Theoretical Foundations

The deterministic sequences developed in the paper showcase uniformly decaying auto-correlation properties through polynomial decay rates. The auto-correlation decay is fundamentally linked to the choice of irrational numbers used in sequence construction. Employing results from continued fractions and Diophantine approximations, the sequences ensure that the worst-case auto-correlation coefficients decay at a rate defined by a polynomial function. Specifically, for quadratic irrational numbers, the decay rate is significant, making it feasible to meet stringent requirements in system identification and beyond.

Practical Implications

The practical implications are profound, particularly in the field of CS and system identification:

  • Compressed Sensing: The RIP of Toeplitz matrices derived from these sequences implies they can be effectively used in CS to recover sparse signals from under-sampled data. This is especially important in scenarios where rapid data acquisition and storage efficiency are paramount.
  • System Identification: The Toeplitz structure inherently supports efficient implementation and storage, facilitating real-time processing in control systems and dynamic environments such as wireless communications. The polynomial decay of auto-correlation aids in mitigating noise and unmodeled dynamics, essential for robust system characterization.

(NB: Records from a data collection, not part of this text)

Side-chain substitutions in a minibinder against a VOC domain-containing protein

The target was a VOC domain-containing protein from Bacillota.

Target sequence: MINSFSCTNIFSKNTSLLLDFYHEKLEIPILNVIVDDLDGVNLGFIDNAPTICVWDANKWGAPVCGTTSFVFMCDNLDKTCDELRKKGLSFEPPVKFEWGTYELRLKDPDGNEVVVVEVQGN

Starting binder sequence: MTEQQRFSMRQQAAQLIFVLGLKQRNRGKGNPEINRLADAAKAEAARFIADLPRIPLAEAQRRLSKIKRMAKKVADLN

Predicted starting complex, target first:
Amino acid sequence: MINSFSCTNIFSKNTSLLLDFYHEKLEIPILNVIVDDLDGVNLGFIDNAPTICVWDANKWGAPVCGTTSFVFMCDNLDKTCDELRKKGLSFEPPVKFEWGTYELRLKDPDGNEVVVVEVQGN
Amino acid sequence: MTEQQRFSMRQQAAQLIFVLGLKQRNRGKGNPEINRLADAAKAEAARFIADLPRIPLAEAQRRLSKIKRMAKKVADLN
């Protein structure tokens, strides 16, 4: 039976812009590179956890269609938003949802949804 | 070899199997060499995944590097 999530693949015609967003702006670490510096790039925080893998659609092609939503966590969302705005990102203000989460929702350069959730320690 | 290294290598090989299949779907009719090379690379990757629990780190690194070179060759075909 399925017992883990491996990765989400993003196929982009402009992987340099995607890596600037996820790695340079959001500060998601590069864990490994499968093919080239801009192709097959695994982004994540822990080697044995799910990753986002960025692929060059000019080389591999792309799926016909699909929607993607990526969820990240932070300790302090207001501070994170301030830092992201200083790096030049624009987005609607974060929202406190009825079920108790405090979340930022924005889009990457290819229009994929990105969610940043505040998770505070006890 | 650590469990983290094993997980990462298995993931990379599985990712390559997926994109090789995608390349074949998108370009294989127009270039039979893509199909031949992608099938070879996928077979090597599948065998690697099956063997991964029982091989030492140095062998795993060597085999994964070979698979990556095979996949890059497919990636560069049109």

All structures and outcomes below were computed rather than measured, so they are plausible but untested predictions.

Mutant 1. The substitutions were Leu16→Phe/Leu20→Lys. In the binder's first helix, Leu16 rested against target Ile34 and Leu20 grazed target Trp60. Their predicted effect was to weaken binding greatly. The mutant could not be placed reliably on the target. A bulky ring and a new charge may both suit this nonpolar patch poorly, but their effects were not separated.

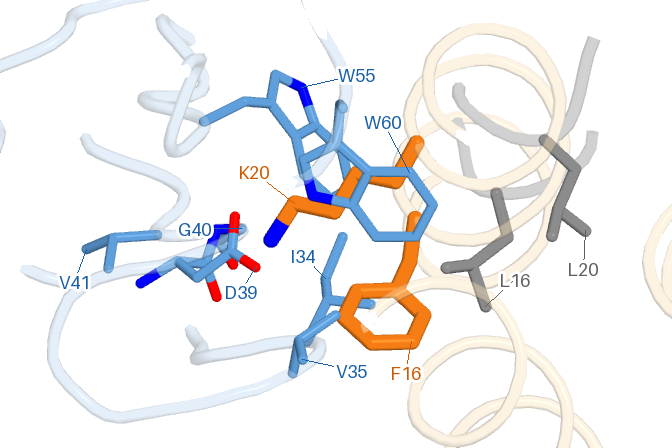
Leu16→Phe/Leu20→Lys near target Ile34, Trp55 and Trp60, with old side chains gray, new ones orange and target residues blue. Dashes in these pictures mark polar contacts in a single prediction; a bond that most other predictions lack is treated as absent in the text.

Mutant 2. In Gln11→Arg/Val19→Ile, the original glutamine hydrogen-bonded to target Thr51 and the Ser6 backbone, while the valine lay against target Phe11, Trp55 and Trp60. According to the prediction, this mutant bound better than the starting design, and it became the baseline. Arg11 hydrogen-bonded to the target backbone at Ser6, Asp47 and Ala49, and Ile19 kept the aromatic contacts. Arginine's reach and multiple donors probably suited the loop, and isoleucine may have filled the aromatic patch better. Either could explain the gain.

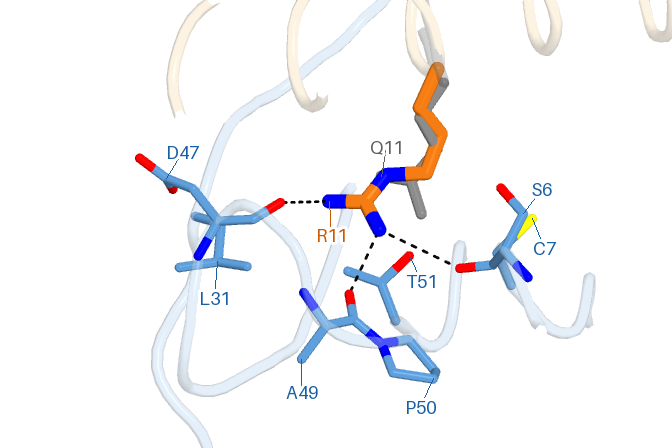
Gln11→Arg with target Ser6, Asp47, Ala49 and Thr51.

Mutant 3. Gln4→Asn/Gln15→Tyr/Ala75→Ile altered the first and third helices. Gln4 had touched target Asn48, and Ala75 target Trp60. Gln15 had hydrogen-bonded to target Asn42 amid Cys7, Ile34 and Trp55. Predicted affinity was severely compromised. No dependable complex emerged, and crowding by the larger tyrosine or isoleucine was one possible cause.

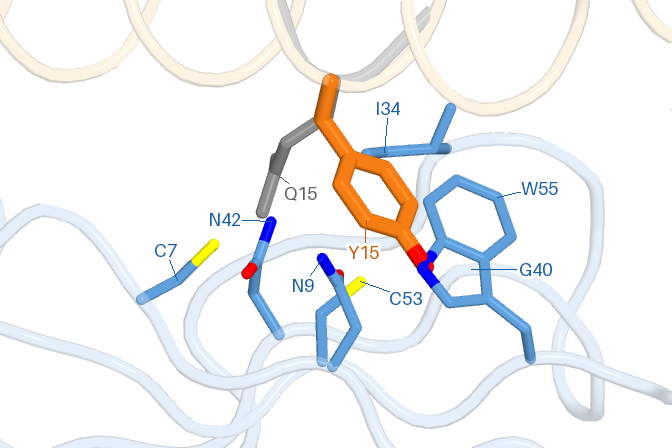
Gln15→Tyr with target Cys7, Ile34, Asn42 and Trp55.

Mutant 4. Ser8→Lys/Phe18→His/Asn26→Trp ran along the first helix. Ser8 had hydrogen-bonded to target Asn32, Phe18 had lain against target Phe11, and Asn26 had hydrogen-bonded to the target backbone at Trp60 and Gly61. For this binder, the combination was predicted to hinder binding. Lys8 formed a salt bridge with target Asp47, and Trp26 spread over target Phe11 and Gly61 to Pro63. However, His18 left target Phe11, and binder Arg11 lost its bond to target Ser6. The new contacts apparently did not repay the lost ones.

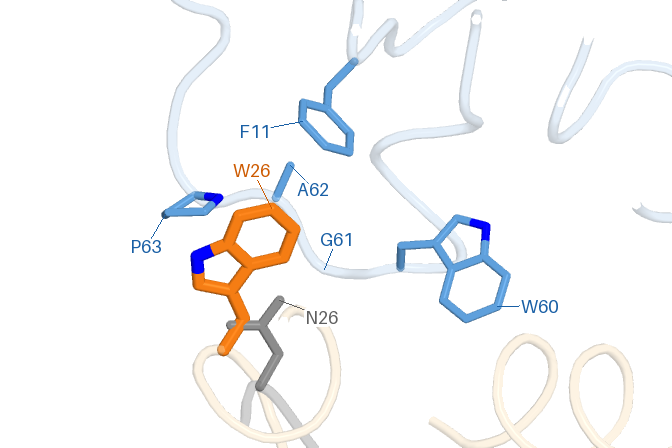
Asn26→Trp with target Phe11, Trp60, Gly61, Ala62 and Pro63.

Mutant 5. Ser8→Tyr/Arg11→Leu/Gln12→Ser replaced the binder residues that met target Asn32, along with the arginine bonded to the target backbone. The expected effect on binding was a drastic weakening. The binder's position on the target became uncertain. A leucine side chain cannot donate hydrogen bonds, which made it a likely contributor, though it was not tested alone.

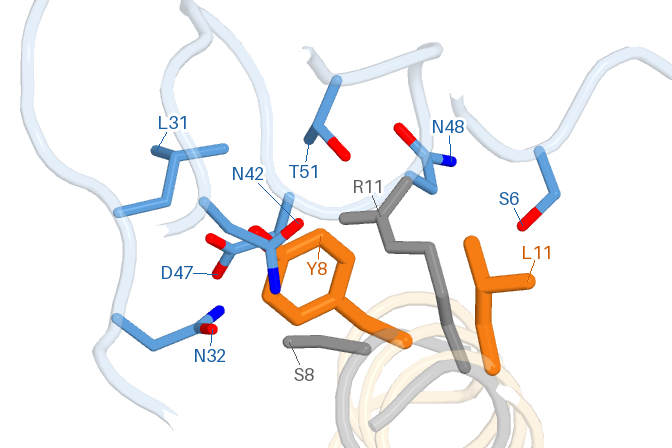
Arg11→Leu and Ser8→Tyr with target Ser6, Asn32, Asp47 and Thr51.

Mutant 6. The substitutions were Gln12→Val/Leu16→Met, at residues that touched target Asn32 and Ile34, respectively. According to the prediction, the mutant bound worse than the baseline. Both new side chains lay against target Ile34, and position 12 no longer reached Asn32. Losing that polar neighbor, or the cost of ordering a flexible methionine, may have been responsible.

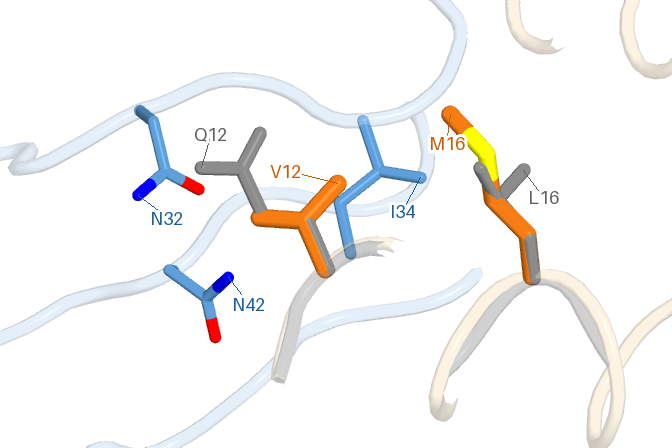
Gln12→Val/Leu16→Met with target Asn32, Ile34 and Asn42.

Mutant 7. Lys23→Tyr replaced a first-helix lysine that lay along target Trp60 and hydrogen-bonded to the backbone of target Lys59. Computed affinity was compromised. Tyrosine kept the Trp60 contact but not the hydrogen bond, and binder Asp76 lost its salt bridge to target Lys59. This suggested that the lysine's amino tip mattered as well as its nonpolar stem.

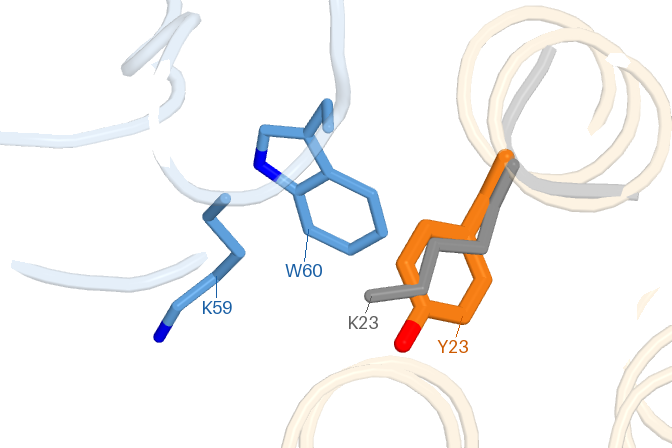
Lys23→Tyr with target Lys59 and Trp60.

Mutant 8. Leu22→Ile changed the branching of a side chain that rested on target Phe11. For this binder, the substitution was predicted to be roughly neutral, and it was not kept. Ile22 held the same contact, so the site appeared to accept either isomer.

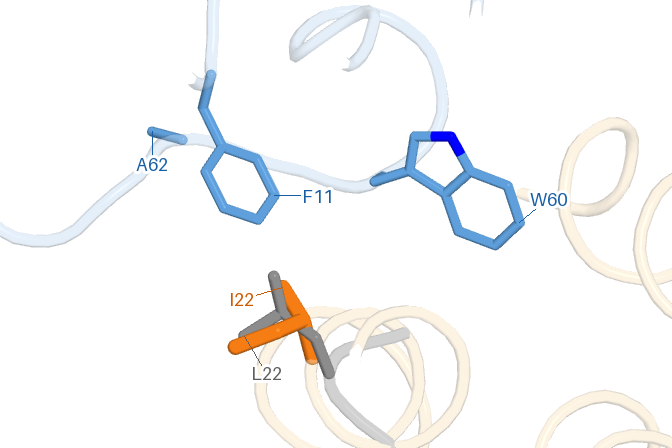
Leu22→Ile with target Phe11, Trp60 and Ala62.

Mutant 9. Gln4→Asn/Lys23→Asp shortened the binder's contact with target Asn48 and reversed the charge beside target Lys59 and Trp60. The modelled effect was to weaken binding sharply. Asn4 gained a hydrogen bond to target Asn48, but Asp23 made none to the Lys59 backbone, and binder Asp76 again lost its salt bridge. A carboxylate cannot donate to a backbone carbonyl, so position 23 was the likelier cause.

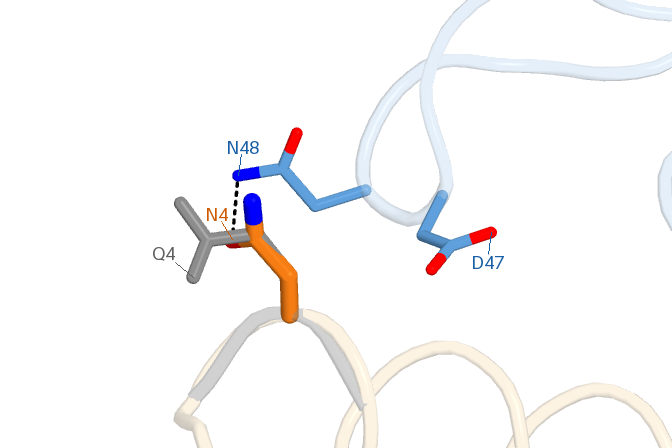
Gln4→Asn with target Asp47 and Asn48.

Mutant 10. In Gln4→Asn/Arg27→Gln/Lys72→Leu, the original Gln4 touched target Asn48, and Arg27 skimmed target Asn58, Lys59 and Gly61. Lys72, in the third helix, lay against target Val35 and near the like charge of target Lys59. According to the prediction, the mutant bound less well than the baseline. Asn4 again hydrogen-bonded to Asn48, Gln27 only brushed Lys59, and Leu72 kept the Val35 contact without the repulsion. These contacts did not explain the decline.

Numerical Results and Real-World Impact

The paper's simulation results align with theoretical predictions, confirming that higher-order chirp sequences significantly outperform traditional pseudo-random binary sequences (PRBS) and sine-sweeps in terms of auto-correlation properties. The Monte Carlo simulations underline the robustness of the proposed Toeplitz matrices, showing favorable condition numbers, thus validating their practical applicability in large-scale problems.

Future Directions in AI

The research opens several future avenues:

  • Further Optimization: Exploring sequences derived from higher-order algebraic numbers or transcendental numbers could provide even more favorable auto-correlation properties.
  • Extended Applications: While the focus is on linear system identification, the deterministic sequences and structured matrices could be adapted for non-linear system identification and other domains requiring efficient sparse representations.
  • Integration with Advanced AI Techniques: Leveraging these deterministic designs in combination with advanced AI techniques such as deep learning could enhance the efficiency and robustness of AI systems in tasks involving high-dimensional data.

In conclusion, the paper offers significant advancements in the design of deterministic sequences and structured matrices with provable guarantees, showing considerable promise for compressed sensing and system identification. These contributions are likely to impact both theoretical research and practical implementations, fostering innovation in fields reliant on efficient signal processing and data acquisition methods.